Specific recommendations are included in Table 47.2.

Table 47.2 Screening for second solid cancer after HCT

6 Treatment

Neoplasm

Treatment

t-MN

Same treatment than de novo myeloid neoplasms

Early donor search and rapid allo-HCT (Finke et al. 2016; Kroger et al. 2011; Metafuni et al. 2018)

Decision-making including consideration of cumulative toxicity due to previous HCT, age, and comorbidity

DDM

No standard treatment

Treatment depends on the nature of disease

Reported treatments (Engel et al. 2019)

• Retransplantation

• Conventional chemotherapy

• DLI

• Palliation

SSN

Should be treated as de novo cancers of the same type

7 Outcome

Neoplasm

Outcome

t-MN

Generally very poor

Median survival of 6 m

Identical outcome than t-MN in general

DDM

Few data available

In most cases, mortality high and OS poor

In a small series of 47 DDM, median survival 32.8% months

Death mainly due to progression or relapse of DDM

SSN

Mainly dependent on the type of SSN (Ehrhardt et al. 2016; Tichelli et al. 2019; Inamoto et al. 2018)

Favorable outcome

• Thyroid, breast, prostate, melanoma, cervix

Intermediate outcome

• Oropharyngeal, colorectal, bladder, renal, ovarian, endometrial

Poor outcome

• Pancreas, lung, brain, hepatobiliary, esophageal

Key Points

  • Three types of secondary neoplasia may occur after HCT: therapy-related myeloid neoplasms (t-MN), mainly after auto-HCT; donor-derived malignancy (DDM) after allo-HCT; and second solid neoplasia (SSN) after auto-HCT and allo-HCT.

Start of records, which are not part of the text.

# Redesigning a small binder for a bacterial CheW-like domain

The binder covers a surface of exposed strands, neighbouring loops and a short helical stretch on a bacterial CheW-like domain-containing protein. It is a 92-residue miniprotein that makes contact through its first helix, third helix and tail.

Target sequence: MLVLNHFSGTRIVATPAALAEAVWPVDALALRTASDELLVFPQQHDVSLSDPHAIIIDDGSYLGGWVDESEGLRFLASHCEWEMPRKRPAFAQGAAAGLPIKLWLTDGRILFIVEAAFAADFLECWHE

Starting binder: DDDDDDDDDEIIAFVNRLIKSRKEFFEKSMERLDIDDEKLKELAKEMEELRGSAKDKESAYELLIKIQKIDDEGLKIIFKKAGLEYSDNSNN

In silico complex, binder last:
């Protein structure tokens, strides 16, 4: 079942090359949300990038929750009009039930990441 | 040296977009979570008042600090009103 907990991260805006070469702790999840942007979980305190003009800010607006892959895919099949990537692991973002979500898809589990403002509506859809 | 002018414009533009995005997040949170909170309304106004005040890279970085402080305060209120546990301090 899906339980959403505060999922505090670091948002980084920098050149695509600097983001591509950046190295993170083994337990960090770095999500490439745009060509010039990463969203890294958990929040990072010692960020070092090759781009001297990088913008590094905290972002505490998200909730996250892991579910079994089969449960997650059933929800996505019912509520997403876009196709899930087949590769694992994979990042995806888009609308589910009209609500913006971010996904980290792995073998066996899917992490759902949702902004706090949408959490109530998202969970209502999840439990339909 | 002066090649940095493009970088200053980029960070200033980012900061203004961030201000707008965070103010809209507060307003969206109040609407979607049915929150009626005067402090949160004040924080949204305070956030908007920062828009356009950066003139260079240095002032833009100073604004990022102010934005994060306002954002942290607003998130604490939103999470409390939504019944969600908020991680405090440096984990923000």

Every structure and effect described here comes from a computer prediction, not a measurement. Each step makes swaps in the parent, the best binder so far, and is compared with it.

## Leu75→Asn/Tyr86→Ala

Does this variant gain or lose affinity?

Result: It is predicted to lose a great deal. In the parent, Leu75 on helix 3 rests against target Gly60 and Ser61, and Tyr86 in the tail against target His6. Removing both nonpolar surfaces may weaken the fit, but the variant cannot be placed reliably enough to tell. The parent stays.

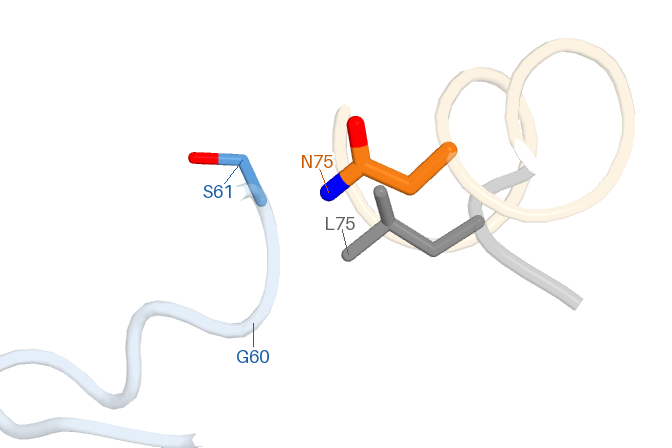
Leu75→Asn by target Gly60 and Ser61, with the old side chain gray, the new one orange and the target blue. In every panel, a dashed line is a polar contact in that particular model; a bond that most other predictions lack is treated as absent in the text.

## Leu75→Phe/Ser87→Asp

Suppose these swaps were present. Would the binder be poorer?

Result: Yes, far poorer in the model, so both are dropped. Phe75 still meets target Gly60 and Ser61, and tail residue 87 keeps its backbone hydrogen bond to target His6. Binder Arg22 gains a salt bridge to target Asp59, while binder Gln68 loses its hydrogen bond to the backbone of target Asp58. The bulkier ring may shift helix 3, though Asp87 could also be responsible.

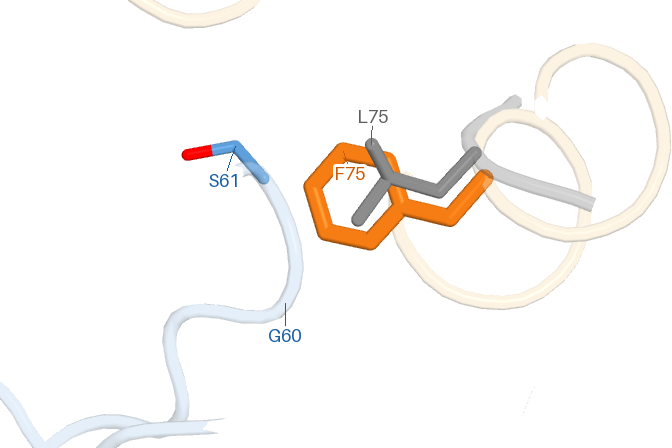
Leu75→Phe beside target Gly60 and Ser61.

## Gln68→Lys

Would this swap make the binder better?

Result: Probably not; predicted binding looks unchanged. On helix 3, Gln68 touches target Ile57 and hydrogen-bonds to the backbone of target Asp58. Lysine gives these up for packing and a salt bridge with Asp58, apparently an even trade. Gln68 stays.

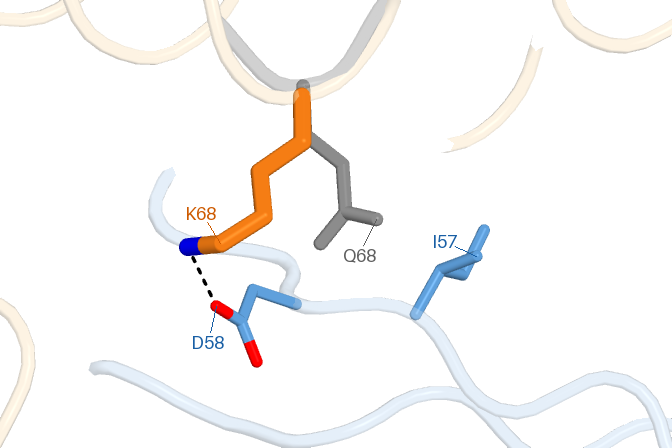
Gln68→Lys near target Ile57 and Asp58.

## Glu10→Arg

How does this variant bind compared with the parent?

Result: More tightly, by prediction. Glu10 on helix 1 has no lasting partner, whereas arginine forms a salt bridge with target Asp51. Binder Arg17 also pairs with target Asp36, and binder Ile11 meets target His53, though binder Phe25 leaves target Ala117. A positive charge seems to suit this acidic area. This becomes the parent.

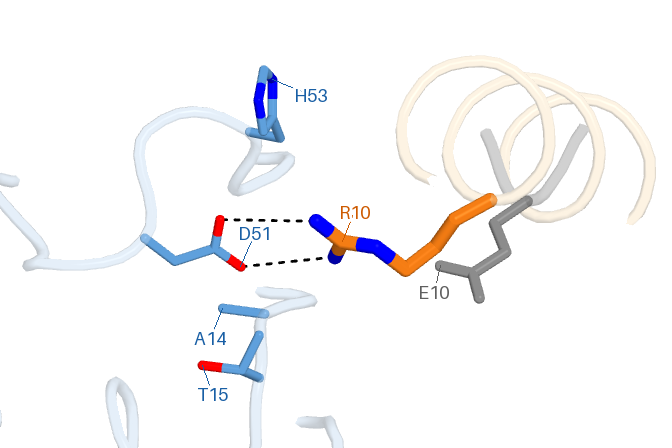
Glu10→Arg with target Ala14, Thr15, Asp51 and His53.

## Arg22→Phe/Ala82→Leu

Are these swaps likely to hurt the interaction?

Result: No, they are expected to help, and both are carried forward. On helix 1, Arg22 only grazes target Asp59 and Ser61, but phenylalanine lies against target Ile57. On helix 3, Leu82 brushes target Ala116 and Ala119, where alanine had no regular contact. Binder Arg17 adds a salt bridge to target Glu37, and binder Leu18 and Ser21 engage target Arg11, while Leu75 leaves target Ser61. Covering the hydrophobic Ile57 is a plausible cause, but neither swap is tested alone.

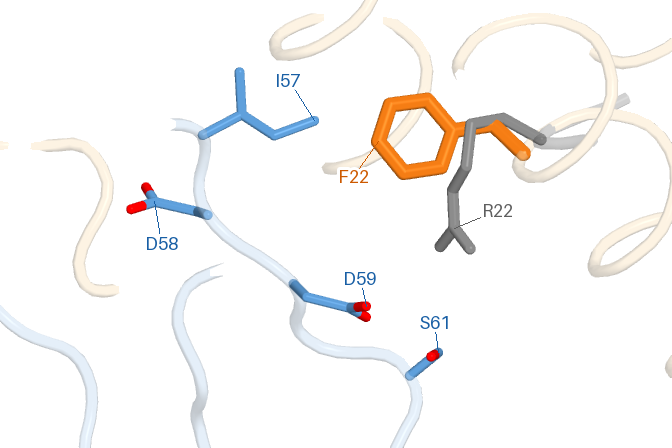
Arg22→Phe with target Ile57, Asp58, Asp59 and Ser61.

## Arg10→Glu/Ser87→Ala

  • Pretreatment or conditioning with radiation and/or chemotherapy including alkylating agents, anthracyclines, and topoisomerase II inhibitors is mainly responsible for t-MN.

  • DDM are extremely rare and are either transmitted from the donor or newly transformed in the host.

  • Non-squamous second solid cancers (breast, thyroid, brain, etc.) are strongly related to local radiation or TBI and occur with long delay after HCT. Squamous cell carcinoma of the skin, the oral cavity, and the pharynx is related with chronic GVHD and can occur early after HCT. Conditioning with RIC does not seem to reduce the risk of second cancer.

  • Outcome of t-MN is poor, and allogeneic HCT represents the only curative treatment.

  • Outcome of SSN depends mainly on the type of second cancer; second solid cancer should be treated as a de novo cancer of the same type.